## What to do
Leave the images out and write out each entry exactly as shown.

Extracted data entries
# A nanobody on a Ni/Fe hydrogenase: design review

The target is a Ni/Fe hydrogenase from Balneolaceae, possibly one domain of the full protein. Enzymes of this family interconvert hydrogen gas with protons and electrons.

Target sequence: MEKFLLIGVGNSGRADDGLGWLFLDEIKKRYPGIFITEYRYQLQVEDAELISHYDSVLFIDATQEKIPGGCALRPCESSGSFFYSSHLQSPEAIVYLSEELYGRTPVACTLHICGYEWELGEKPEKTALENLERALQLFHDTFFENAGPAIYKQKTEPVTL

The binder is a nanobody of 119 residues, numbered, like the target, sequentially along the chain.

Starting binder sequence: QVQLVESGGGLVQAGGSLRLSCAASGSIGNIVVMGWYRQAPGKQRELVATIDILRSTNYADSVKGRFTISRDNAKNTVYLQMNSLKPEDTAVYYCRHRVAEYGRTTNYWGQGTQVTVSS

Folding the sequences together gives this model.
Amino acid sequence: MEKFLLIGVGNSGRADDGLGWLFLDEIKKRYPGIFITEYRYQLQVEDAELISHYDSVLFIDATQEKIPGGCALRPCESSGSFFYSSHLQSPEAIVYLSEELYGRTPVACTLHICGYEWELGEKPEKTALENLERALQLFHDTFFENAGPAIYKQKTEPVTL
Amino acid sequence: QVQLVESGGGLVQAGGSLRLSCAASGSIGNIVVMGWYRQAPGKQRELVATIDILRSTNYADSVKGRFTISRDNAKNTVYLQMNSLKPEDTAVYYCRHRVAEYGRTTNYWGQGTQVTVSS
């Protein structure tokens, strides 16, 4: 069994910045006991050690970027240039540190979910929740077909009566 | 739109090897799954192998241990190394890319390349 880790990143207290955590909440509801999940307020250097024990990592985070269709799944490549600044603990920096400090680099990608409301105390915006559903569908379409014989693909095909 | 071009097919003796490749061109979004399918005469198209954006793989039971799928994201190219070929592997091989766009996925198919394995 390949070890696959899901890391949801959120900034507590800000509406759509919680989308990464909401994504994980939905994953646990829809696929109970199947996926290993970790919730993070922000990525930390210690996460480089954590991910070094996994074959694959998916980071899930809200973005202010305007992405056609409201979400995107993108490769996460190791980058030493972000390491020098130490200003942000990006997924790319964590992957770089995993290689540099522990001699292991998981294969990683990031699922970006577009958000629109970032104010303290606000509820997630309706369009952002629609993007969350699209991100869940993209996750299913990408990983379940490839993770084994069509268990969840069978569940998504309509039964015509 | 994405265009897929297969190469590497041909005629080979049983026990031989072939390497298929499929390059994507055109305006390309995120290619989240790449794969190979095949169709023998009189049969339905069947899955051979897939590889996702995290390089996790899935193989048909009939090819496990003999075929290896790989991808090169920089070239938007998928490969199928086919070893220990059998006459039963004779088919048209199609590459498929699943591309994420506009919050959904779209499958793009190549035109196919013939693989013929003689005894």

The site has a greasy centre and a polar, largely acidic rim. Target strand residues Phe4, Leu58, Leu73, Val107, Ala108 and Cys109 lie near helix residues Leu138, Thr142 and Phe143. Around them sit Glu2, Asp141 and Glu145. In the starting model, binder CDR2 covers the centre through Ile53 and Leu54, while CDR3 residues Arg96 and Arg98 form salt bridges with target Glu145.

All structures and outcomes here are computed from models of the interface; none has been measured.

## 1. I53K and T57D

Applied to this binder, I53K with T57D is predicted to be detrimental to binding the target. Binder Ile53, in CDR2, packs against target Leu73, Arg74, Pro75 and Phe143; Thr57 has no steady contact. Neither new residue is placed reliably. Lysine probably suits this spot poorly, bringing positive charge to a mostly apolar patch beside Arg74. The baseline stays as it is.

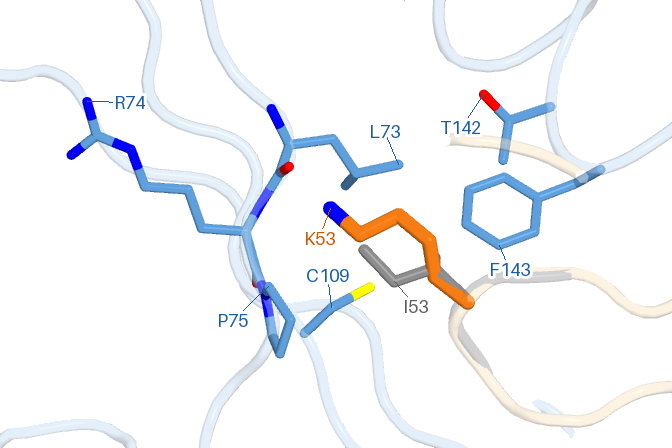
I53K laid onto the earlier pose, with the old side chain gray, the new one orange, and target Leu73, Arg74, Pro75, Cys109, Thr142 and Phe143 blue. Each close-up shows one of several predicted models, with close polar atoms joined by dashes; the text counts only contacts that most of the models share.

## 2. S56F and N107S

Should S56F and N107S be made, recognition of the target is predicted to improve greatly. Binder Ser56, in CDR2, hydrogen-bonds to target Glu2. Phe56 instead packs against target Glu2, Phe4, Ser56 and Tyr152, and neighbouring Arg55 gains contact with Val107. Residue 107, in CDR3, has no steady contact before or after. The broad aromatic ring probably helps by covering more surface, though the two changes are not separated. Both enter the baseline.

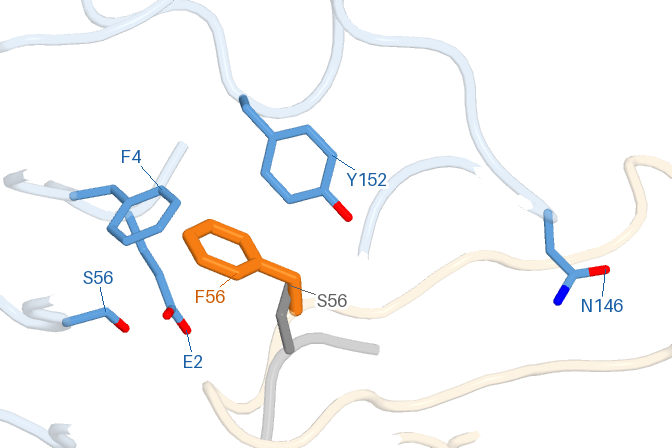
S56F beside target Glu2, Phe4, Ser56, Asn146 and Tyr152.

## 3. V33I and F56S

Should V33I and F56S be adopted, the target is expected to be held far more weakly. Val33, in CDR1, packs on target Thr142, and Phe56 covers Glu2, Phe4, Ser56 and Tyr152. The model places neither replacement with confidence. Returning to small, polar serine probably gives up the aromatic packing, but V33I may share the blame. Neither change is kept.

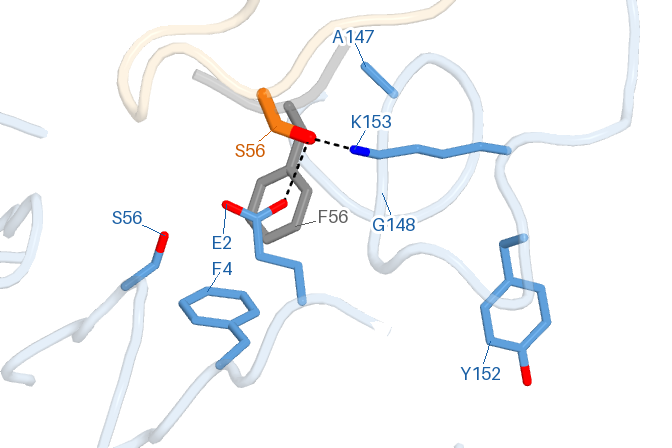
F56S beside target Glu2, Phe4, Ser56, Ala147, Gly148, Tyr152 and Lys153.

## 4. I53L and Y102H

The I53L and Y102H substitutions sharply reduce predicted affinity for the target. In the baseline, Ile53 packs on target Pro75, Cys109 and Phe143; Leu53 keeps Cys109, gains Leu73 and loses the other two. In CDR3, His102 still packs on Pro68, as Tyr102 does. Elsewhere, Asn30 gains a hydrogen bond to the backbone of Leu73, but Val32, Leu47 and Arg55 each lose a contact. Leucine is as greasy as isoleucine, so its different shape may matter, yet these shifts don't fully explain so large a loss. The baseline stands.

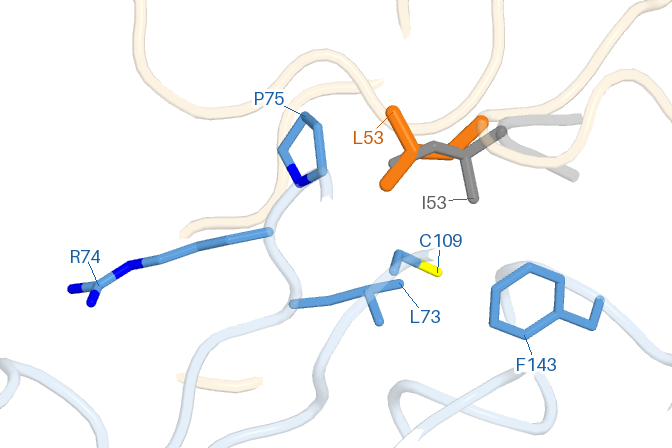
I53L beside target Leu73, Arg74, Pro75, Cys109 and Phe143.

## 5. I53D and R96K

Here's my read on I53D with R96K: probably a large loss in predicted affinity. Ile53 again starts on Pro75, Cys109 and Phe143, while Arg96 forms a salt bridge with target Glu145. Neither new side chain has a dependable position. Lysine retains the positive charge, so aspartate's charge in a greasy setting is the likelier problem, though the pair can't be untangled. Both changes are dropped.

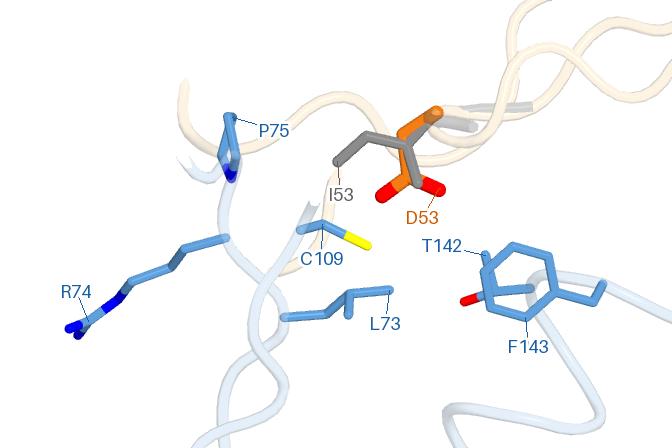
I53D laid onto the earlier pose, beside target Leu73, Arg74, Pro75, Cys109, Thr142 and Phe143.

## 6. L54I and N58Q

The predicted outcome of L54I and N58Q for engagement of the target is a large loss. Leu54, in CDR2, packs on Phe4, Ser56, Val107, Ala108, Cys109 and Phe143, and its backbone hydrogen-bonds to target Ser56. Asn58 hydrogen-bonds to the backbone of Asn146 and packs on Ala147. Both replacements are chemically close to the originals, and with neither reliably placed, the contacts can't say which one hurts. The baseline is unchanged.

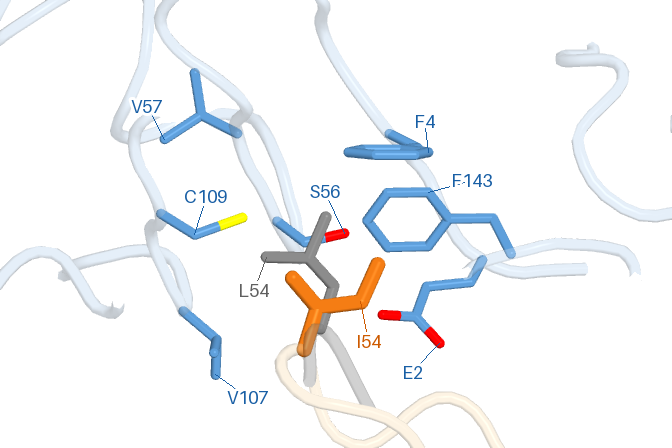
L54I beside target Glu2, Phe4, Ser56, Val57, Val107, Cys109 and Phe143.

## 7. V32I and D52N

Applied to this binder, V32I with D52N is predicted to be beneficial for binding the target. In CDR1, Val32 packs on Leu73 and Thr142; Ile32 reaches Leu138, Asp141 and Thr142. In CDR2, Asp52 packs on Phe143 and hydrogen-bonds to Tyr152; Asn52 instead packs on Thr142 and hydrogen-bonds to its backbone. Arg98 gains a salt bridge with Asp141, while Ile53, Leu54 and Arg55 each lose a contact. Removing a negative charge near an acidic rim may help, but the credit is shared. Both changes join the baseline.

## Solution to this exercise
# A nanobody on a Ni/Fe hydrogenase: design review

The target is a Ni/Fe hydrogenase from Balneolaceae, possibly one domain of the full protein. Enzymes of this family interconvert hydrogen gas with protons and electrons.

Target sequence: MEKFLLIGVGNSGRADDGLGWLFLDEIKKRYPGIFITEYRYQLQVEDAELISHYDSVLFIDATQEKIPGGCALRPCESSGSFFYSSHLQSPEAIVYLSEELYGRTPVACTLHICGYEWELGEKPEKTALENLERALQLFHDTFFENAGPAIYKQKTEPVTL

The binder is a nanobody of 119 residues, numbered, like the target, sequentially along the chain.

Starting binder sequence: QVQLVESGGGLVQAGGSLRLSCAASGSIGNIVVMGWYRQAPGKQRELVATIDILRSTNYADSVKGRFTISRDNAKNTVYLQMNSLKPEDTAVYYCRHRVAEYGRTTNYWGQGTQVTVSS

Folding the sequences together gives this model.
Amino acid sequence: MEKFLLIGVGNSGRADDGLGWLFLDEIKKRYPGIFITEYRYQLQVEDAELISHYDSVLFIDATQEKIPGGCALRPCESSGSFFYSSHLQSPEAIVYLSEELYGRTPVACTLHICGYEWELGEKPEKTALENLERALQLFHDTFFENAGPAIYKQKTEPVTL
Amino acid sequence: QVQLVESGGGLVQAGGSLRLSCAASGSIGNIVVMGWYRQAPGKQRELVATIDILRSTNYADSVKGRFTISRDNAKNTVYLQMNSLKPEDTAVYYCRHRVAEYGRTTNYWGQGTQVTVSS
């Protein structure tokens, strides 16, 4: 069994910045006991050690970027240039540190979910929740077909009566 | 739109090897799954192998241990190394890319390349 880790990143207290955590909440509801999940307020250097024990990592985070269709799944490549600044603990920096400090680099990608409301105390915006559903569908379409014989693909095909 | 071009097919003796490749061109979004399918005469198209954006793989039971799928994201190219070929592997091989766009996925198919394995 390949070890696959899901890391949801959120900034507590800000509406759509919680989308990464909401994504994980939905994953646990829809696929109970199947996926290993970790919730993070922000990525930390210690996460480089954590991910070094996994074959694959998916980071899930809200973005202010305007992405056609409201979400995107993108490769996460190791980058030493972000390491020098130490200003942000990006997924790319964590992957770089995993290689540099522990001699292991998981294969990683990031699922970006577009958000629109970032104010303290606000509820997630309706369009952002629609993007969350699209991100869940993209996750299913990408990983379940490839993770084994069509268990969840069978569940998504309509039964015509 | 994405265009897929297969190469590497041909005629080979049983026990031989072939390497298929499929390059994507055109305006390309995120290619989240790449794969190979095949169709023998009189049969339905069947899955051979897939590889996702995290390089996790899935193989048909009939090819496990003999075929290896790989991808090169920089070239938007998928490969199928086919070893220990059998006459039963004779088919048209199609590459498929699943591309994420506009919050959904779209499958793009190549035109196919013939693989013929003689005894």

The site has a greasy centre and a polar, largely acidic rim. Target strand residues Phe4, Leu58, Leu73, Val107, Ala108 and Cys109 lie near helix residues Leu138, Thr142 and Phe143. Around them sit Glu2, Asp141 and Glu145. In the starting model, binder CDR2 covers the centre through Ile53 and Leu54, while CDR3 residues Arg96 and Arg98 form salt bridges with target Glu145.

All structures and outcomes here are computed from models of the interface; none has been measured.

## 1. I53K and T57D

Applied to this binder, I53K with T57D is predicted to be detrimental to binding the target. Binder Ile53, in CDR2, packs against target Leu73, Arg74, Pro75 and Phe143; Thr57 has no steady contact. Neither new residue is placed reliably. Lysine probably suits this spot poorly, bringing positive charge to a mostly apolar patch beside Arg74. The baseline stays as it is.

I53K laid onto the earlier pose, with the old side chain gray, the new one orange, and target Leu73, Arg74, Pro75, Cys109, Thr142 and Phe143 blue. Each close-up shows one of several predicted models, with close polar atoms joined by dashes; the text counts only contacts that most of the models share.

## 2. S56F and N107S

Should S56F and N107S be made, recognition of the target is predicted to improve greatly. Binder Ser56, in CDR2, hydrogen-bonds to target Glu2. Phe56 instead packs against target Glu2, Phe4, Ser56 and Tyr152, and neighbouring Arg55 gains contact with Val107. Residue 107, in CDR3, has no steady contact before or after. The broad aromatic ring probably helps by covering more surface, though the two changes are not separated. Both enter the baseline.

S56F beside target Glu2, Phe4, Ser56, Asn146 and Tyr152.

## 3. V33I and F56S

Should V33I and F56S be adopted, the target is expected to be held far more weakly. Val33, in CDR1, packs on target Thr142, and Phe56 covers Glu2, Phe4, Ser56 and Tyr152. The model places neither replacement with confidence. Returning to small, polar serine probably gives up the aromatic packing, but V33I may share the blame. Neither change is kept.

F56S beside target Glu2, Phe4, Ser56, Ala147, Gly148, Tyr152 and Lys153.

## 4. I53L and Y102H

The I53L and Y102H substitutions sharply reduce predicted affinity for the target. In the baseline, Ile53 packs on target Pro75, Cys109 and Phe143; Leu53 keeps Cys109, gains Leu73 and loses the other two. In CDR3, His102 still packs on Pro68, as Tyr102 does. Elsewhere, Asn30 gains a hydrogen bond to the backbone of Leu73, but Val32, Leu47 and Arg55 each lose a contact. Leucine is as greasy as isoleucine, so its different shape may matter, yet these shifts don't fully explain so large a loss. The baseline stands.

I53L beside target Leu73, Arg74, Pro75, Cys109 and Phe143.

## 5. I53D and R96K

Here's my read on I53D with R96K: probably a large loss in predicted affinity. Ile53 again starts on Pro75, Cys109 and Phe143, while Arg96 forms a salt bridge with target Glu145. Neither new side chain has a dependable position. Lysine retains the positive charge, so aspartate's charge in a greasy setting is the likelier problem, though the pair can't be untangled. Both changes are dropped.

I53D laid onto the earlier pose, beside target Leu73, Arg74, Pro75, Cys109, Thr142 and Phe143.

## 6. L54I and N58Q

The predicted outcome of L54I and N58Q for engagement of the target is a large loss. Leu54, in CDR2, packs on Phe4, Ser56, Val107, Ala108, Cys109 and Phe143, and its backbone hydrogen-bonds to target Ser56. Asn58 hydrogen-bonds to the backbone of Asn146 and packs on Ala147. Both replacements are chemically close to the originals, and with neither reliably placed, the contacts can't say which one hurts. The baseline is unchanged.

L54I beside target Glu2, Phe4, Ser56, Val57, Val107, Cys109 and Phe143.

## 7. V32I and D52N

Applied to this binder, V32I with D52N is predicted to be beneficial for binding the target. In CDR1, Val32 packs on Leu73 and Thr142; Ile32 reaches Leu138, Asp141 and Thr142. In CDR2, Asp52 packs on Phe143 and hydrogen-bonds to Tyr152; Asn52 instead packs on Thr142 and hydrogen-bonds to its backbone. Arg98 gains a salt bridge with Asp141, while Ile53, Leu54 and Arg55 each lose a contact. Removing a negative charge near an acidic rim may help, but the credit is shared. Both changes join the baseline.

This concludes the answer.